You will get to a point where you eventually have to admit that by several definitions, you are old. It is a wonderful time. All my old antagonists are dead. All the people who threatened me are dead. They served their purpose. They reminded me that I had to hew to certain standards of humanity… that I must behave.
I have just endured an ordeal, an experience from which I learned a lot. I had a colonoscopy, not just one procedure, but two, where a doctor in a surgery room inserted a surgical device up my rectum and examined the inside of my large intestine, which he called my gut.
I told the doctor that he could “go up there where no man had ever gone before.” In the process of these investigations, he discovered a mass the size of a meatball attached to the inside of my gut, my ascending colon, my large intestine, and about two inches up from my appendix, which lies at the lower end of my gut where it is joined by my small intestine.
The great and wonderful physician took a pinch of the tissue with the endoscope, the surgical tool, and sent it to the pathology laboratory in the hospital for further examination under microscope. In both colonoscopy procedures, the pathologist found the tissue samples benign, meaning not malignant (not cancerous).

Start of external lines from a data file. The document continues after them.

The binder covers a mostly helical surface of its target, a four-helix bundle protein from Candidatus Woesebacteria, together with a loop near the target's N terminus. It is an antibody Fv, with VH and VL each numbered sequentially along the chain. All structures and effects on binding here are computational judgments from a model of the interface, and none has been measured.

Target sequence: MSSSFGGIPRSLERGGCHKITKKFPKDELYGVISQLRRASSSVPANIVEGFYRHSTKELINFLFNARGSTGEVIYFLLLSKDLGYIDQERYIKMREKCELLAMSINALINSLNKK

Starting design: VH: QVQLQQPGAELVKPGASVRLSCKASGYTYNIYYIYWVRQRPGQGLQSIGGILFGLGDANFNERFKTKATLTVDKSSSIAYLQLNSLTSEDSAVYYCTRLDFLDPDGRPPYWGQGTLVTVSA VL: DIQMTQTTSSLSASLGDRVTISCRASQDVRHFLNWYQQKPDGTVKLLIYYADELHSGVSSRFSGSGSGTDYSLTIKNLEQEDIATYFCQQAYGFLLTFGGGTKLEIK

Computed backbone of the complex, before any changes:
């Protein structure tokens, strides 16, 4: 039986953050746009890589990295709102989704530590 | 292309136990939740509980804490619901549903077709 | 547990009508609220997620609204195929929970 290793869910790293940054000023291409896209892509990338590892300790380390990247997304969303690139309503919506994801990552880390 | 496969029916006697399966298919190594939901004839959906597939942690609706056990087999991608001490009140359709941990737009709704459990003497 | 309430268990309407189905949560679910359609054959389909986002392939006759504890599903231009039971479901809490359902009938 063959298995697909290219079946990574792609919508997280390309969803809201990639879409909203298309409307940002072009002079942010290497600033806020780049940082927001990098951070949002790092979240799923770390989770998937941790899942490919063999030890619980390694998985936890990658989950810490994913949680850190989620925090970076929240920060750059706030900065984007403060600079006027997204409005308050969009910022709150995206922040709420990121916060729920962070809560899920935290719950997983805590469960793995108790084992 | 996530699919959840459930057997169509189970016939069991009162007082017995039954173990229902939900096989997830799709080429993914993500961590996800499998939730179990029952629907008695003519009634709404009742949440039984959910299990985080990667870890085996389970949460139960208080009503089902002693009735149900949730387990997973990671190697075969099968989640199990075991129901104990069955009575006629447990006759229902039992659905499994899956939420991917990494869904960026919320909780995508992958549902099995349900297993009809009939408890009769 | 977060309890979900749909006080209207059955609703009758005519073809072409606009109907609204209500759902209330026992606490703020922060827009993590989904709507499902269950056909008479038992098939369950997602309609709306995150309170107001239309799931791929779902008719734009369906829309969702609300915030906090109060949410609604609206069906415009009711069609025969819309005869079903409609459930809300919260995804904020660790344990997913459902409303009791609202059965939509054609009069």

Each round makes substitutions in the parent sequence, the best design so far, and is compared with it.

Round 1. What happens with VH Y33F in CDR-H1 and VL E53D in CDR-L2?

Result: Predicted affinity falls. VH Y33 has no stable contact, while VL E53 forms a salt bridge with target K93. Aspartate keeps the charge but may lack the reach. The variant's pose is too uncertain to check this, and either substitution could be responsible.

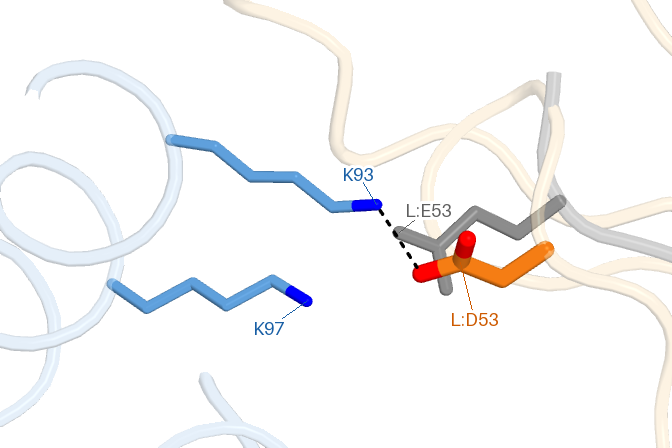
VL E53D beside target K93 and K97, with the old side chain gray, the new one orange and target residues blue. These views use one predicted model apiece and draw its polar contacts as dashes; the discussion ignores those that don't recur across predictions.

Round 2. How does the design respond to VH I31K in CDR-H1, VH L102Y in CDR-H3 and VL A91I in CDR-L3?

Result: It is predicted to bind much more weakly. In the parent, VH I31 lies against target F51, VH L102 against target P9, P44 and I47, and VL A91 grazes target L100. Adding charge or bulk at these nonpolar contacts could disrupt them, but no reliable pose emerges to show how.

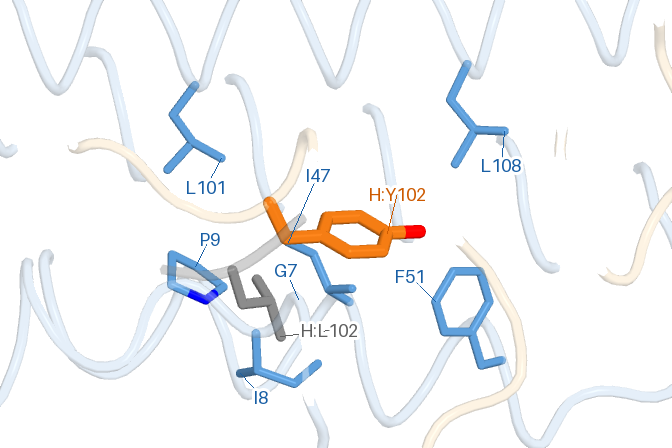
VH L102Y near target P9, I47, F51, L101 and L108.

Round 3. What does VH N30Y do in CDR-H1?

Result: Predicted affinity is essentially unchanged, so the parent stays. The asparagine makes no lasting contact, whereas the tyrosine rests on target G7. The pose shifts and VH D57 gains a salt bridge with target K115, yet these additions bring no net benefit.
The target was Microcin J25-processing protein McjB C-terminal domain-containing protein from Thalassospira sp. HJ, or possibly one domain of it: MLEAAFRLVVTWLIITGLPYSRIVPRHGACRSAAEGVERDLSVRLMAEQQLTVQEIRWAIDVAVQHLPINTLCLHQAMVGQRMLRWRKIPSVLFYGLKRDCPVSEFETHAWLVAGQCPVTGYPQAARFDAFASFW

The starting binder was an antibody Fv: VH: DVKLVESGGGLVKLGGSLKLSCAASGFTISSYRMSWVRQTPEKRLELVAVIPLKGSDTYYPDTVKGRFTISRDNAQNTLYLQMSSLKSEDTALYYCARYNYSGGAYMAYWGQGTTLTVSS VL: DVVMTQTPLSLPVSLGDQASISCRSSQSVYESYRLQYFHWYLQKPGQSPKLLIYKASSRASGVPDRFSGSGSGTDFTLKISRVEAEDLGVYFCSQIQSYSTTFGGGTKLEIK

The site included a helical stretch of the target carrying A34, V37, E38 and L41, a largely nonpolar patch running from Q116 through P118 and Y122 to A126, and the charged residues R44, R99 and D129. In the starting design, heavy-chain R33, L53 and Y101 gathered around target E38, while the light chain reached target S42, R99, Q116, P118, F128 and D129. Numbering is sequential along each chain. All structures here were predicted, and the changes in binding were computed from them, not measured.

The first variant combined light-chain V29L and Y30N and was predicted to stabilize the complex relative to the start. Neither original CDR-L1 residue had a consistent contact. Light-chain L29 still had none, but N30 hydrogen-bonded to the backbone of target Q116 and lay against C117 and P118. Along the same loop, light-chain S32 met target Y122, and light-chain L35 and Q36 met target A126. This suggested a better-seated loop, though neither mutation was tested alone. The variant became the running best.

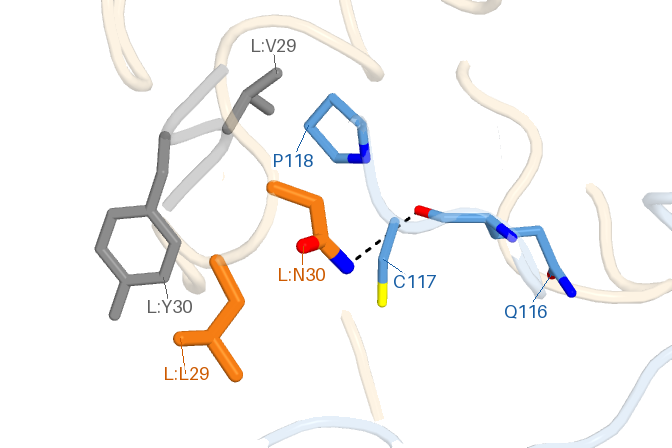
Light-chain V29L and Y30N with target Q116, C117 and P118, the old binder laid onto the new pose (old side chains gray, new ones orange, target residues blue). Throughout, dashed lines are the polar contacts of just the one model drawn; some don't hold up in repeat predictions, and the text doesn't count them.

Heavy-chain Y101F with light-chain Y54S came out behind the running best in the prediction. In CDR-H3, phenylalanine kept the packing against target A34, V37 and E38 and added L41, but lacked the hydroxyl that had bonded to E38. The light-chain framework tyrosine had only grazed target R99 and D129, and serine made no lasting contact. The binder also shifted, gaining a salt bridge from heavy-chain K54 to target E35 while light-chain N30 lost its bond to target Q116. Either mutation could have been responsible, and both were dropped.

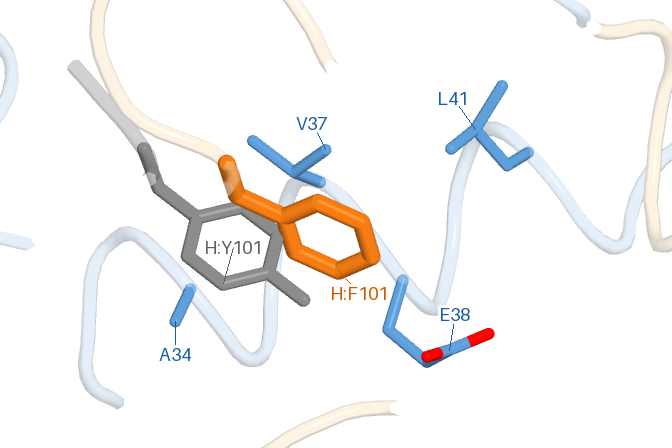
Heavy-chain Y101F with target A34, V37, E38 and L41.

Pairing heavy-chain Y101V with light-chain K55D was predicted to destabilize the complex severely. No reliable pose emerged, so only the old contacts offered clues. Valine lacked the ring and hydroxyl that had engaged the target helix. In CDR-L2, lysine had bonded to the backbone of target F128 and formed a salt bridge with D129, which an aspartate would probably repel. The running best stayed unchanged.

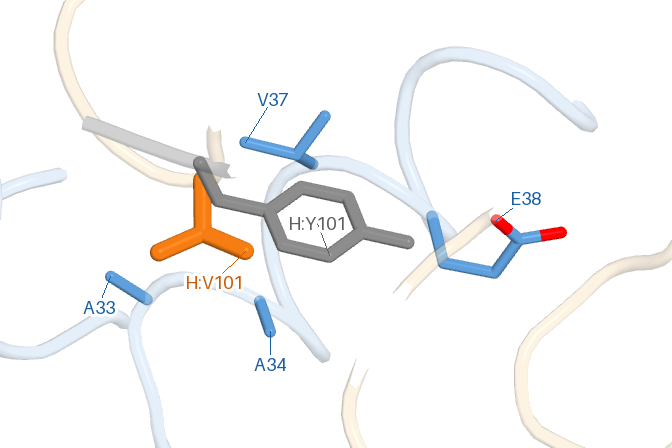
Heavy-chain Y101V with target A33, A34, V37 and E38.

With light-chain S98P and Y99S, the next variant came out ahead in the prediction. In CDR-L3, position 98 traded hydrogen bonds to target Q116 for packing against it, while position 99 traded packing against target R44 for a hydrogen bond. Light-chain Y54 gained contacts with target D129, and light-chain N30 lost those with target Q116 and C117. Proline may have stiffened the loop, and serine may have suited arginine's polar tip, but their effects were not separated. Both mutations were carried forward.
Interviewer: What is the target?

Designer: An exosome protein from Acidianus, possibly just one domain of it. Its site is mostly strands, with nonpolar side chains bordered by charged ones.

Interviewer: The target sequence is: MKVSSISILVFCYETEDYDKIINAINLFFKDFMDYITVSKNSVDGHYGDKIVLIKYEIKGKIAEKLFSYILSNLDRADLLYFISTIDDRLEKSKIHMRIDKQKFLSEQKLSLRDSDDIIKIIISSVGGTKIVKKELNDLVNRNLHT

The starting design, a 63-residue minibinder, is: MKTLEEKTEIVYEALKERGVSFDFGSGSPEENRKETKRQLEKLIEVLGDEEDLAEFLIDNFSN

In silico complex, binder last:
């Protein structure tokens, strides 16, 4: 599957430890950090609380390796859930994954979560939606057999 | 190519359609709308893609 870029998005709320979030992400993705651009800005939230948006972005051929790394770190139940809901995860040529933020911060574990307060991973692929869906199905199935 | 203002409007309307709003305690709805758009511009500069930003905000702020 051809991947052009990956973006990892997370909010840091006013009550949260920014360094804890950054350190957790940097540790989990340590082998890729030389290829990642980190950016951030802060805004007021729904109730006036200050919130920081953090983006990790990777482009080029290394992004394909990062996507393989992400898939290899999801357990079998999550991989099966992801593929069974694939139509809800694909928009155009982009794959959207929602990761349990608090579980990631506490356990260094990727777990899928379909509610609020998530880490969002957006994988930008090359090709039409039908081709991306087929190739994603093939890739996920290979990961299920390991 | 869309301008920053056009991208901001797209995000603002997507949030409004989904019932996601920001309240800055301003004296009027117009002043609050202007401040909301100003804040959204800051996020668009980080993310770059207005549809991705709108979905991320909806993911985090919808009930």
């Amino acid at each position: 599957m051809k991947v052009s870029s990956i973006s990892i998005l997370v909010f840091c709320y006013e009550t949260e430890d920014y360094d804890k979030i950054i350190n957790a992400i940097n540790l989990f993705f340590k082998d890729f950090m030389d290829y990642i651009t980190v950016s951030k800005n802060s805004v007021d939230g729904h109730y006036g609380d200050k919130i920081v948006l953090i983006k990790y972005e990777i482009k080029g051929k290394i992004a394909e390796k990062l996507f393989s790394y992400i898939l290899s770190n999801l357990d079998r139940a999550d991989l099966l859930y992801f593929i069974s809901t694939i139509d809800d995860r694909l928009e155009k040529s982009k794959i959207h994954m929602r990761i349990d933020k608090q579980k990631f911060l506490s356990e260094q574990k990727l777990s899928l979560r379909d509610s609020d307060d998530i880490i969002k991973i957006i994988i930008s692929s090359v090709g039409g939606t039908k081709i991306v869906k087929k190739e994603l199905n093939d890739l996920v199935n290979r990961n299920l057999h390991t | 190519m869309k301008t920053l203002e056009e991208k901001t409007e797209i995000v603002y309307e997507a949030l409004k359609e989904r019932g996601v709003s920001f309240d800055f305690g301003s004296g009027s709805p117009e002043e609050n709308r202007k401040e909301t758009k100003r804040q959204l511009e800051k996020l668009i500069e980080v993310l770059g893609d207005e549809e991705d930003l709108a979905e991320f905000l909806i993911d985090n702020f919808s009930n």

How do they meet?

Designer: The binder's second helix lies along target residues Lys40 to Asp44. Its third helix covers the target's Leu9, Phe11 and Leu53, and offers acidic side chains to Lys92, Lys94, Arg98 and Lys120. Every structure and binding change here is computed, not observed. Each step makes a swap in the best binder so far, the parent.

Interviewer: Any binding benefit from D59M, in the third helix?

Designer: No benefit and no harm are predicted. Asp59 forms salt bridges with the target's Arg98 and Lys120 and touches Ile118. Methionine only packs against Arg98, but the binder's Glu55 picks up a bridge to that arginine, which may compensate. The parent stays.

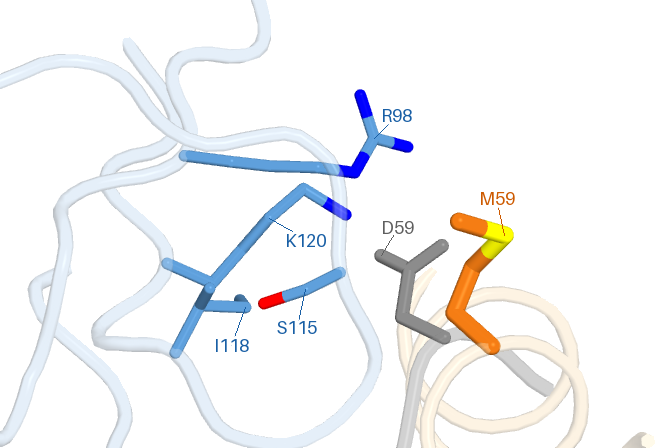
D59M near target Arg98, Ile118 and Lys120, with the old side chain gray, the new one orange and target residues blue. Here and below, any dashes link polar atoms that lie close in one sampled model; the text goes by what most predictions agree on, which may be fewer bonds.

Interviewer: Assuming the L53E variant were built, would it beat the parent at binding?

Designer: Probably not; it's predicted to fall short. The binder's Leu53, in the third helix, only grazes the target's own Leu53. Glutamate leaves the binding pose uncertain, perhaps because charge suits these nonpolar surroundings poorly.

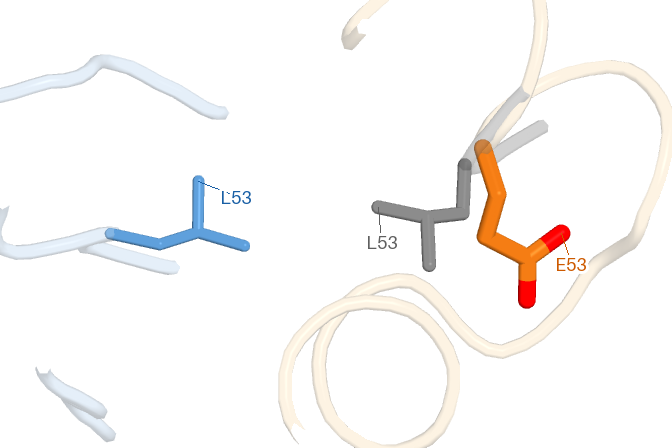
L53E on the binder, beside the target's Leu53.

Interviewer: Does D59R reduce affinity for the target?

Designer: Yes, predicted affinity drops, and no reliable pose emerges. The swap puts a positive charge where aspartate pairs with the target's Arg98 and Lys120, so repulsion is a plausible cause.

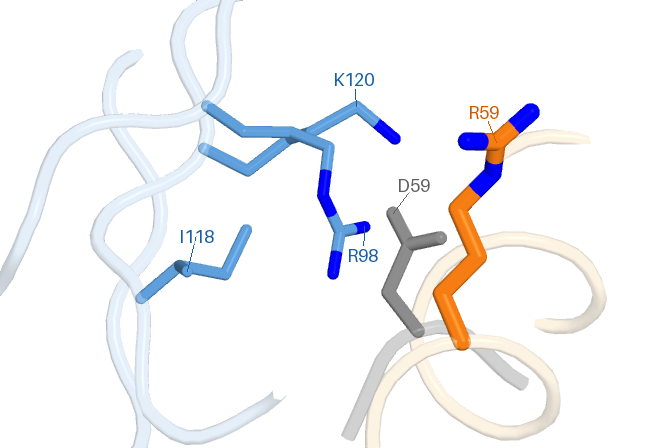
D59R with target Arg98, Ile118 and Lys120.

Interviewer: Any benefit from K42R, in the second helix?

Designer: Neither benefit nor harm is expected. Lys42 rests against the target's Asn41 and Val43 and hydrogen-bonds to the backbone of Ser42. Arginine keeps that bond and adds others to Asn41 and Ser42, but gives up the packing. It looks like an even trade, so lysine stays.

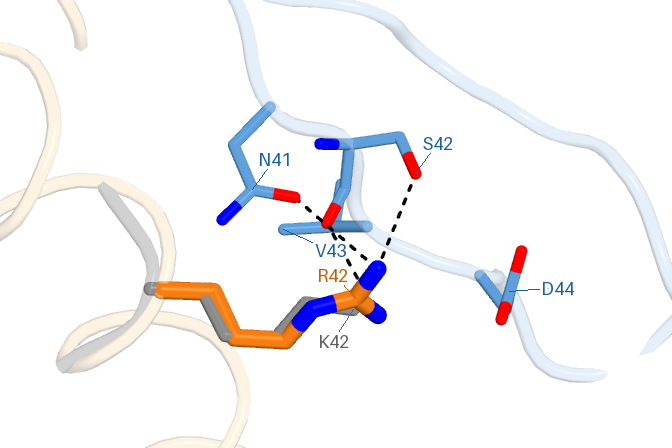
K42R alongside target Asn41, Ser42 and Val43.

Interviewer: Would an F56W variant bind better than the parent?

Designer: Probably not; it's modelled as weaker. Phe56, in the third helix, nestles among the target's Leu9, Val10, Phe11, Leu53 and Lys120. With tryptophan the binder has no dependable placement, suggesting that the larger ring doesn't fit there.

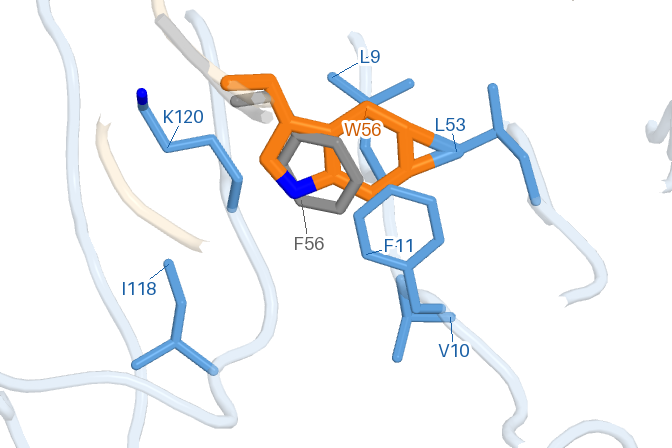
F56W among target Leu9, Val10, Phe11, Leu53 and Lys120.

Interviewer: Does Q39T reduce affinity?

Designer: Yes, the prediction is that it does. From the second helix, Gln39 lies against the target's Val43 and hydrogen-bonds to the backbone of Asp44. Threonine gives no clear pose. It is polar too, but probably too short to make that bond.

My gastroenterologist said that was all well and good, but he didn’t believe it would remain benign. If the mass was precancerous, it could erupt into malignant (cancerous) tissue and, if left alone, could metastasize (travel into other parts of my body).
Metastasis is the operant bad word. It means the cancerous tissue is growing, and it has sent parts of the cancerous mass traveling into other parts of my body, where the cancer gets established and grows into another cancerous tumor.
When that happens, your time in this world is severely limited, and it is time to arrange your affairs, because you will expire…die. A poet once wrote, “Any day was a good day to be born, and any day is a good day to die.” It’s pretty permanent: If you die today, you will be dead tomorrow.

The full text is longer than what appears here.